Delivery of drugs and nanoparticles to solid tumours is currently challenging. Fortunately, delivery can be improved by using microbubbles combined with ultrasound which increases the permeability of tumour vasculature thereby improving the delivery of the co-injected drug. Currently, mainly microbubbles of which their properties were optimized for diagnostic imaging purposes are used for ultrasound-mediated drug delivery to tumours. To improve the efficiency of ultrasound-mediated drug delivery, new type microbubbles are needed which exhibit properties more favourable for therapy purposes. In the experiments described here, a novel microbubble will be used which has several advantages over conventionally used microbubbles and has already shown great potential in improving drug delivery to solid tumours such that a clinical trial is initiated in 2021. However, the mechanism behind the improved delivery induced by this novel microbubble is not fully understood. The experiments described will help to unravel the mechanism and will thereby help to optimize treatments with this microbubble.

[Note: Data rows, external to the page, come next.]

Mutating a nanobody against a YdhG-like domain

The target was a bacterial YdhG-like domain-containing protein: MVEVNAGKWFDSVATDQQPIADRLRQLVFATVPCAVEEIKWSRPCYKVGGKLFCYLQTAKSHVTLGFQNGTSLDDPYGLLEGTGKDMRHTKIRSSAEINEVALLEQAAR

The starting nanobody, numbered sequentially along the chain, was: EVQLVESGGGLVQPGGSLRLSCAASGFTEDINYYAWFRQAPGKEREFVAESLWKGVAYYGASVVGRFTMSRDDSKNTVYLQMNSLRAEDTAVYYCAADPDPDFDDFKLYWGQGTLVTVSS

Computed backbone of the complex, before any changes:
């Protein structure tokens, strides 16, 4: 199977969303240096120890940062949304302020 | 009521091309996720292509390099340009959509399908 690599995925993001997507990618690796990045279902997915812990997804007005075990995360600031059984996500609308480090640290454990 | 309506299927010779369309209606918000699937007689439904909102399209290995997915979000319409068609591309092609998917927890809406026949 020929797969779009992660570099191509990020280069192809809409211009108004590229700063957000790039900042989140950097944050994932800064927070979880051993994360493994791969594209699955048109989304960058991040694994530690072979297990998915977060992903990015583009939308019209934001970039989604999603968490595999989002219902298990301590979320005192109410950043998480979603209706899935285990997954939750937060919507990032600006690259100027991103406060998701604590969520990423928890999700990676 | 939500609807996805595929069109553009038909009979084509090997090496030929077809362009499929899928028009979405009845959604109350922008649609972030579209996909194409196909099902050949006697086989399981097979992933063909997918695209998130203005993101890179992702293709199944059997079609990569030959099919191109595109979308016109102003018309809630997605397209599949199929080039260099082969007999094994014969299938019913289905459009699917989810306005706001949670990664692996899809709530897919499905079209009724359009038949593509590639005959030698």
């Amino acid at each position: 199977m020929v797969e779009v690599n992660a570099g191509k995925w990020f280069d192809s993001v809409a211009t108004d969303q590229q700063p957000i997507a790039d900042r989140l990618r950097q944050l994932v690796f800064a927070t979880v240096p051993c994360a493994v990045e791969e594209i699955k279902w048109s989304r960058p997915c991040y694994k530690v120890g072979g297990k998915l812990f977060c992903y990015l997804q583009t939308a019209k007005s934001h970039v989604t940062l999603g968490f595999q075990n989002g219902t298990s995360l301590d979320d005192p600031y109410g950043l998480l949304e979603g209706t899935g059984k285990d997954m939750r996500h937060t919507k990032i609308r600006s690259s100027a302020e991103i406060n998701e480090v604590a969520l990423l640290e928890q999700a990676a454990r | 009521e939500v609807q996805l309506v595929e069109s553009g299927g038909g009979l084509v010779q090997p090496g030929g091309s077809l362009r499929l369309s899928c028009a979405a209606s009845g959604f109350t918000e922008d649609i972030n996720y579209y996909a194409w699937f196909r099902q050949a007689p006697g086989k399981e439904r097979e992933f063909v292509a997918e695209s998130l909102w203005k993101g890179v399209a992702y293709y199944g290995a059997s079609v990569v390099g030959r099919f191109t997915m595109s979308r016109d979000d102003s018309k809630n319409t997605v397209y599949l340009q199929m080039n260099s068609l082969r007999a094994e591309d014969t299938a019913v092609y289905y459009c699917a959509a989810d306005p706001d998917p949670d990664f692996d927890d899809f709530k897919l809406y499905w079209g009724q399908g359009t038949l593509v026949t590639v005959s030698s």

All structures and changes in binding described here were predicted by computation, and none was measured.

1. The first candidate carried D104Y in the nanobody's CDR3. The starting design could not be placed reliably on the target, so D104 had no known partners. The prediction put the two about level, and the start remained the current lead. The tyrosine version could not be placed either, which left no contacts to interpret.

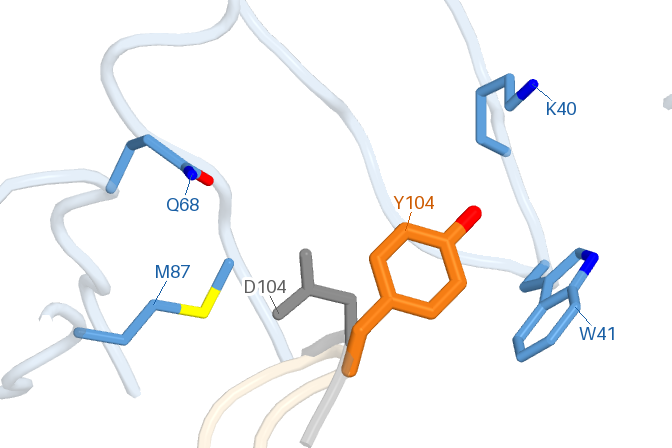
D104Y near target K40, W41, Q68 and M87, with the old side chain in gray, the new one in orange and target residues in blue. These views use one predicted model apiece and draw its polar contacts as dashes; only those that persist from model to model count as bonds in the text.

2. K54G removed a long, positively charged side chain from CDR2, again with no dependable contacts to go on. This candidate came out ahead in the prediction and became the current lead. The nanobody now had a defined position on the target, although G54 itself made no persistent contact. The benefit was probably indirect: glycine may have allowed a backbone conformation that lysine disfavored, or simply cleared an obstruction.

For these experiments, a tumour will be grown in a window chamber on the back of the mouse which will make it possible to treat the tumour with ultrasound and the novel microbubbles while imaging simultaneously with a multiphoton microscope. Fluorescently labelled Dextrans and/or nanoparticles will be co-injected to visualize the vasculature and study the microbubble location and induced extravasation of the co-injected agents. We will be able to image this in real time, in vivo and with high spatial and temporal resolution. The results achieved with these novel microbubbles will be compared to those obtained when using SonoVue microbubbles, which is one of the most commonly used microbubbles in ultrasound-mediated drug delivery.
Distress
We have performed similar studies in the past and expect the animals to have moderate distress. Based on previous experience, animals were behaving normally the days after implantation of the dorsal window chamber. Animals showed normal drink, eat and sleep behaviour, and did not loose weight. Animals will be monitored on a daily basis and will receive proper (post) surgery care consisting of anaesthesia, analgesia and antibiotics.
Expected benefit
The study will help us to unravel the mechanism behind the improved delivery of drugs and nanoparticles induced by the microbubbles. In previous preclinical work, the microbubbles showed great therapeutic potential and clinical trials will therefore be initiated in 2021. The results of the experiments described in this application will help to understand the in vivo behaviour of the novel microbubbles and will help with optimizing future treatments with these microbubbles.
Number of animals
A total of 40 male Balb/c mice will be used in the study presented here.
How to adhere to 3R
Animals will be anaesthetized during all procedures and receive pain medication during and after the surgical procedure. The body temperature of the animals will be maintained with heating pads and heating lamp. Eyes will keep moist with eye drops and respiration rate will be closely monitored. Mice will be euthanized by cervical dislocation which is fast and ensures death.